NHS Resolution

Agency overview
- Formed: October 1995
- Type: Special Health Authority
- Jurisdiction: England
- Status: Active
- Headquarters: London
- Employees: 578 (in 2023, full time equivalent)
- Annual budget: £52m (operating expenditure) (2022/23)
- Agency executives: Sally Cheshire, Chair; Helen Vernon, Chief Executive;
- Parent department: Department of Health and Social Care
- Website: resolution.nhs.uk

= NHS Resolution =

NHS Resolution, the operating name of NHS Litigation Authority, is an arm's length body of the Department of Health and Social Care. It changed its name in April 2017.

The organisation's purpose is to provide expertise to the NHS on resolving concerns fairly, share learning for improvement and preserve resources for patient care.

==History==
The NHS Litigation Authority was established in 1995 as a special health authority. Its current duties are established under the National Health Service Act 2006. It began using the name NHS Resolution in April 2017, reflecting a change of role to "the early settlement of cases, learning from what goes wrong and the prevention of errors" according to Jeremy Hunt, Secretary of State for Health.

==Services==
NHS Resolution's strategic plan Delivering fair resolution and learning from harm, published in 2017 and updated in 2019, outlined a shift in emphasis away from predominantly claim management to proactive, earlier interventions to support families and staff.

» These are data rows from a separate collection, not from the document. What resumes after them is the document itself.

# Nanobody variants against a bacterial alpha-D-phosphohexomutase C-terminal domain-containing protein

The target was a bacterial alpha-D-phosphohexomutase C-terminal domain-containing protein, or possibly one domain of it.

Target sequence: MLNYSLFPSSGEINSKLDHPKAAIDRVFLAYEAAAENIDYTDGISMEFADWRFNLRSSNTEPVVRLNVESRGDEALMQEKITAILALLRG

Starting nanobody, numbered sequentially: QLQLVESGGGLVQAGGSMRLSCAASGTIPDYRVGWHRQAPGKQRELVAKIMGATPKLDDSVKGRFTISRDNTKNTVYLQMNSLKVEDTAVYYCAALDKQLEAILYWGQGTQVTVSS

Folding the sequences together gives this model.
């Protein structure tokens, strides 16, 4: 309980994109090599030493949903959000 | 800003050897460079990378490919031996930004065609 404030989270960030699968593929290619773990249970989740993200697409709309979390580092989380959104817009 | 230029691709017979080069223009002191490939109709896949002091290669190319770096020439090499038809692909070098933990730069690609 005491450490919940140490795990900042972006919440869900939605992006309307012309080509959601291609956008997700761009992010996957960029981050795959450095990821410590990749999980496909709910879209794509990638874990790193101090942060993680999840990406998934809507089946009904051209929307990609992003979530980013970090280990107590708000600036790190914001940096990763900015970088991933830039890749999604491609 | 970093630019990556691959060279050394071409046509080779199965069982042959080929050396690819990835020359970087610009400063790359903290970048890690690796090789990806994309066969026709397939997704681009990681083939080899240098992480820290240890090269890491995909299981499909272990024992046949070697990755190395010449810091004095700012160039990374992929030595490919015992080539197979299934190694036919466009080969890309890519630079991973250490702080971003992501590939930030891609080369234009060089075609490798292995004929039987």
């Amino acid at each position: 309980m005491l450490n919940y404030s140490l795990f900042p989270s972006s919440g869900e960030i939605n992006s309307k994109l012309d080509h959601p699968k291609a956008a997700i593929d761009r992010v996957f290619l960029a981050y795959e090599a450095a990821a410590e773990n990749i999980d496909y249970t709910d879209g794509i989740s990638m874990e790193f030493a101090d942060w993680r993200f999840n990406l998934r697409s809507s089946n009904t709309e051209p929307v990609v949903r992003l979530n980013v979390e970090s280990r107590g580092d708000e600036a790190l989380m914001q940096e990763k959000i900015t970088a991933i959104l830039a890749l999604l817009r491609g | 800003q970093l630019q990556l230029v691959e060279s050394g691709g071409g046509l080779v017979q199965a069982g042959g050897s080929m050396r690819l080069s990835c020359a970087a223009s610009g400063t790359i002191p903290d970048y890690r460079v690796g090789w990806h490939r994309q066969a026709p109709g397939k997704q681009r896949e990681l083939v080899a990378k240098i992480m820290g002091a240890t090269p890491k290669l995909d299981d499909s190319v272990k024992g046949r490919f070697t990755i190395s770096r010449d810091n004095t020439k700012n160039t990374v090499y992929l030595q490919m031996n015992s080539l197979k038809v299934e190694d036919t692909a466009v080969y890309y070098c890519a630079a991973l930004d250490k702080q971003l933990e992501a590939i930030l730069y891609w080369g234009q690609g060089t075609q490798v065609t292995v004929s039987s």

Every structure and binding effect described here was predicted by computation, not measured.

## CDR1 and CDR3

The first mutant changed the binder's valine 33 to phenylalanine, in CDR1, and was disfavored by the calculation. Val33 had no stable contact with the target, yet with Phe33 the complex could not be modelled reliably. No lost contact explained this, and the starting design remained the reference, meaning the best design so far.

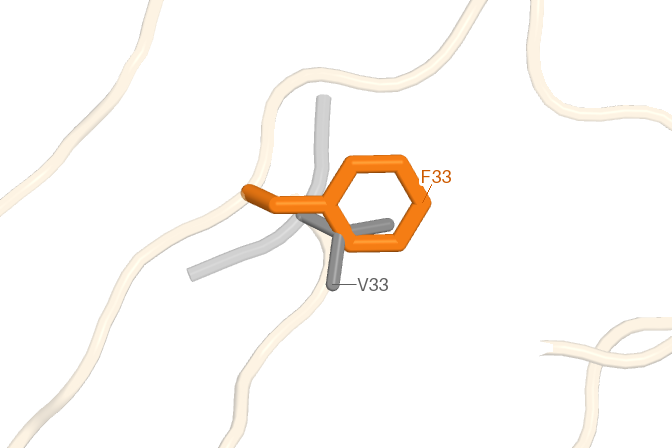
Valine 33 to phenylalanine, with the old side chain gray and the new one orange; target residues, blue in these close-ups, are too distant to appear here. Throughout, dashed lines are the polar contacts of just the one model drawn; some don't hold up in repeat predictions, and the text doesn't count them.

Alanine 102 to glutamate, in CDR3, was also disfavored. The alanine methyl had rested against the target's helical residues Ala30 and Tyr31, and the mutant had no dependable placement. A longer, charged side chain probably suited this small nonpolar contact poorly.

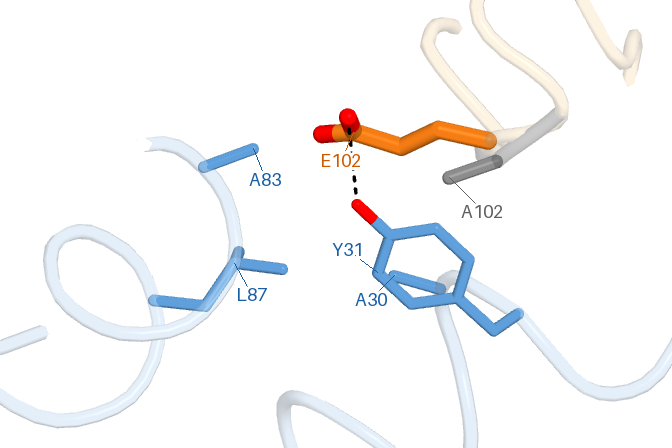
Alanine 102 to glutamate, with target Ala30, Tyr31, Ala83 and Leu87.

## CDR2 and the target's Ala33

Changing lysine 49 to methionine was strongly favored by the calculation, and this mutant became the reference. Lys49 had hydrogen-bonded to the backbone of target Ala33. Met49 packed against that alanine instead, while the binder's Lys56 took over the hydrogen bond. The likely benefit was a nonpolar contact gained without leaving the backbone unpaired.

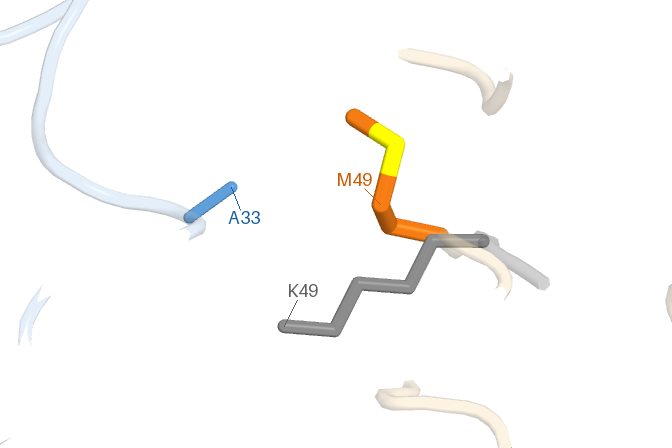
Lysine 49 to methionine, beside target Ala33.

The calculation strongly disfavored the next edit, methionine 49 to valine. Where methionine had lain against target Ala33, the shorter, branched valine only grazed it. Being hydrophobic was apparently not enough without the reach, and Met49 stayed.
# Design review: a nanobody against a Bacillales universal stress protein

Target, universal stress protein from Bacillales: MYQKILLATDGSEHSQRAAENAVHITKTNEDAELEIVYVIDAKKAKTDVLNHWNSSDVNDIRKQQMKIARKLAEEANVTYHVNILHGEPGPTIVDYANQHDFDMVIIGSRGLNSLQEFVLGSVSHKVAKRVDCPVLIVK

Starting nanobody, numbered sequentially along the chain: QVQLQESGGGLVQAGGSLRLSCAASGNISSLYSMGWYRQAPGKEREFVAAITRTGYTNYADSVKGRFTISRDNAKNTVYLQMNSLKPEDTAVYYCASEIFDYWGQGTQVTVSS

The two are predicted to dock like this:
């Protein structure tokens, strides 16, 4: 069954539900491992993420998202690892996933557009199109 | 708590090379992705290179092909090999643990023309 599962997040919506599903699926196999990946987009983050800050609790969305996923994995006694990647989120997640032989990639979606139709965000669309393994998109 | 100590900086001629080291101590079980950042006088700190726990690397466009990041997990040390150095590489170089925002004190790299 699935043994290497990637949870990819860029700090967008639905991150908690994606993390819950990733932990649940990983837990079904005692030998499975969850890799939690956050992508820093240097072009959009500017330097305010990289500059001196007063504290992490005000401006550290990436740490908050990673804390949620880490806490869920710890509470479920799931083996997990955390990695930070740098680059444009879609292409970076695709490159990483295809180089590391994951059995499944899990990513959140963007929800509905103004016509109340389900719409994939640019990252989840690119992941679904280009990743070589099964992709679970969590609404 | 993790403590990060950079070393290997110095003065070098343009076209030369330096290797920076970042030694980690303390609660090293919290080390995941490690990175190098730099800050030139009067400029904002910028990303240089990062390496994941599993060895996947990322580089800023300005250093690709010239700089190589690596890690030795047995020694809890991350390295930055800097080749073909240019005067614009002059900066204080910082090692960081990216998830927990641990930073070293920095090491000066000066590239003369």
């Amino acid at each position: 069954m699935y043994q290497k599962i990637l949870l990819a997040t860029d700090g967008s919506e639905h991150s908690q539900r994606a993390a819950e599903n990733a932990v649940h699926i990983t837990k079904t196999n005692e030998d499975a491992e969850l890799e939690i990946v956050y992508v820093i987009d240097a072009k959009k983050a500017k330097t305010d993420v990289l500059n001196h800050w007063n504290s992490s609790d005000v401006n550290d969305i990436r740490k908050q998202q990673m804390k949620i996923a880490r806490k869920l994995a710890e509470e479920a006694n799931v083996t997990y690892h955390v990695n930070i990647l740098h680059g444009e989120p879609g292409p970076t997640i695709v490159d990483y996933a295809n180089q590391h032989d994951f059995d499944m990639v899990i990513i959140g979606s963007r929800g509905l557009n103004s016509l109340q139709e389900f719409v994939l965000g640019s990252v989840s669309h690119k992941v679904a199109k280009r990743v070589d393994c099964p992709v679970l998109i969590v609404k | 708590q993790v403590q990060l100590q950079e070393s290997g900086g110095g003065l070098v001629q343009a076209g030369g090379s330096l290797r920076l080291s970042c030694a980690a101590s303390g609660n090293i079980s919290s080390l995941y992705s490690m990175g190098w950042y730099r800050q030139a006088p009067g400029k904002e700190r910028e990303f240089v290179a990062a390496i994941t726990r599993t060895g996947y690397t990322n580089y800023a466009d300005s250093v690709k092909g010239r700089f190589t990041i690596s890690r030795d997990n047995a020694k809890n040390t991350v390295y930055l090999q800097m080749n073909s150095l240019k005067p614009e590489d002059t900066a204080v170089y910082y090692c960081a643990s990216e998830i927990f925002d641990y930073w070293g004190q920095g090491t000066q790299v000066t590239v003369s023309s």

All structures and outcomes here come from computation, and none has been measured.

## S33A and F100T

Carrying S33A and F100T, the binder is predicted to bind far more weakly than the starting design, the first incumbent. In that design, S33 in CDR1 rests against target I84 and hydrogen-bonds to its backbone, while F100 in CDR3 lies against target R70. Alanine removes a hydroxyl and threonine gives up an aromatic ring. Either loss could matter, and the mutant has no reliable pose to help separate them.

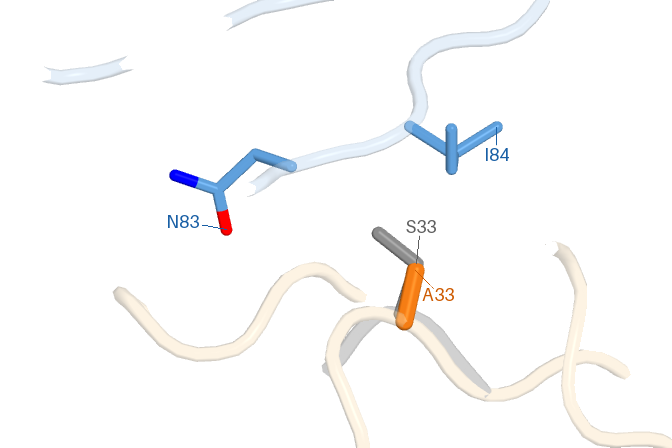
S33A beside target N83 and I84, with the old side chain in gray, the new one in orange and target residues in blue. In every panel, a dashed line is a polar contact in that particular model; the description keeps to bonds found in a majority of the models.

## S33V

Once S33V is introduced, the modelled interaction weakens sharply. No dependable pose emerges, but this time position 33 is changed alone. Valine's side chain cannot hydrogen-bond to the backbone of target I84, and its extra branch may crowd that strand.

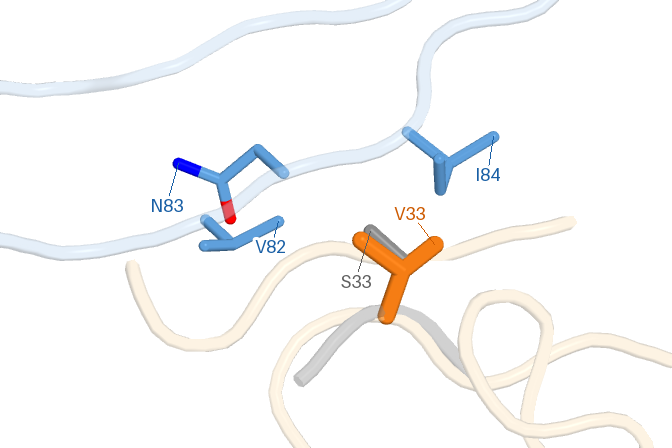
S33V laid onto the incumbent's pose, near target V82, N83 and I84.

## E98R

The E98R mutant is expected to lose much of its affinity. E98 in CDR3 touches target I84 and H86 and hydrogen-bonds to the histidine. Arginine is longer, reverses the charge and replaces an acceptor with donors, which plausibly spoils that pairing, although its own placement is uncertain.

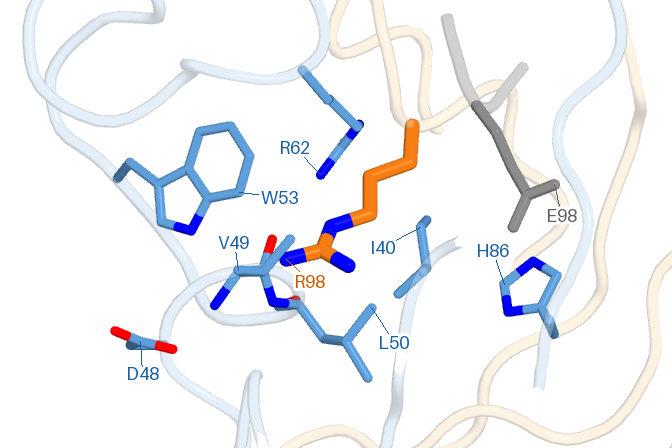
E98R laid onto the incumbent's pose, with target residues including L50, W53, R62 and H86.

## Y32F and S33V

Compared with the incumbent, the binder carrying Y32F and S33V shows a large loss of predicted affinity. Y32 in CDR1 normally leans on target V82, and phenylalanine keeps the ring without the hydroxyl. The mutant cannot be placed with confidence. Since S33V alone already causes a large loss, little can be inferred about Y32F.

The services provided include:

- Claims management, for clinical and non-clinical claims
- A tribunal service for primary care contracting disputes
- Advice and support regarding concerns about the individual performance of doctors, dentists and pharmacists
- Support to the NHS to aid understanding of claims risk, to assist patient safety activity.

==Claims management==
In September 2023, NHS Resolution's annual report for 2022/23 stated that payments for clinical negligence in the NHS were £2.7bn of which 64% by value related to obstetric claims. This increased to £2.8bn in 2023/24. During 2023/24, NHS Resolution received 13,833 new clinical negligence claims, representing a 4% decrease from the previous year.

== List of chairs ==
- Ronald Bradshaw (1995–2007)
- Joan Higgins (2007–2013)
- Ian Dilks (2014–2020)
- Martin Thomas (2021–2022)
- Mike Pinkerton (2022) interim
- Sally Cheshire (2022–)

Helen Vernon has been chief executive since 2014.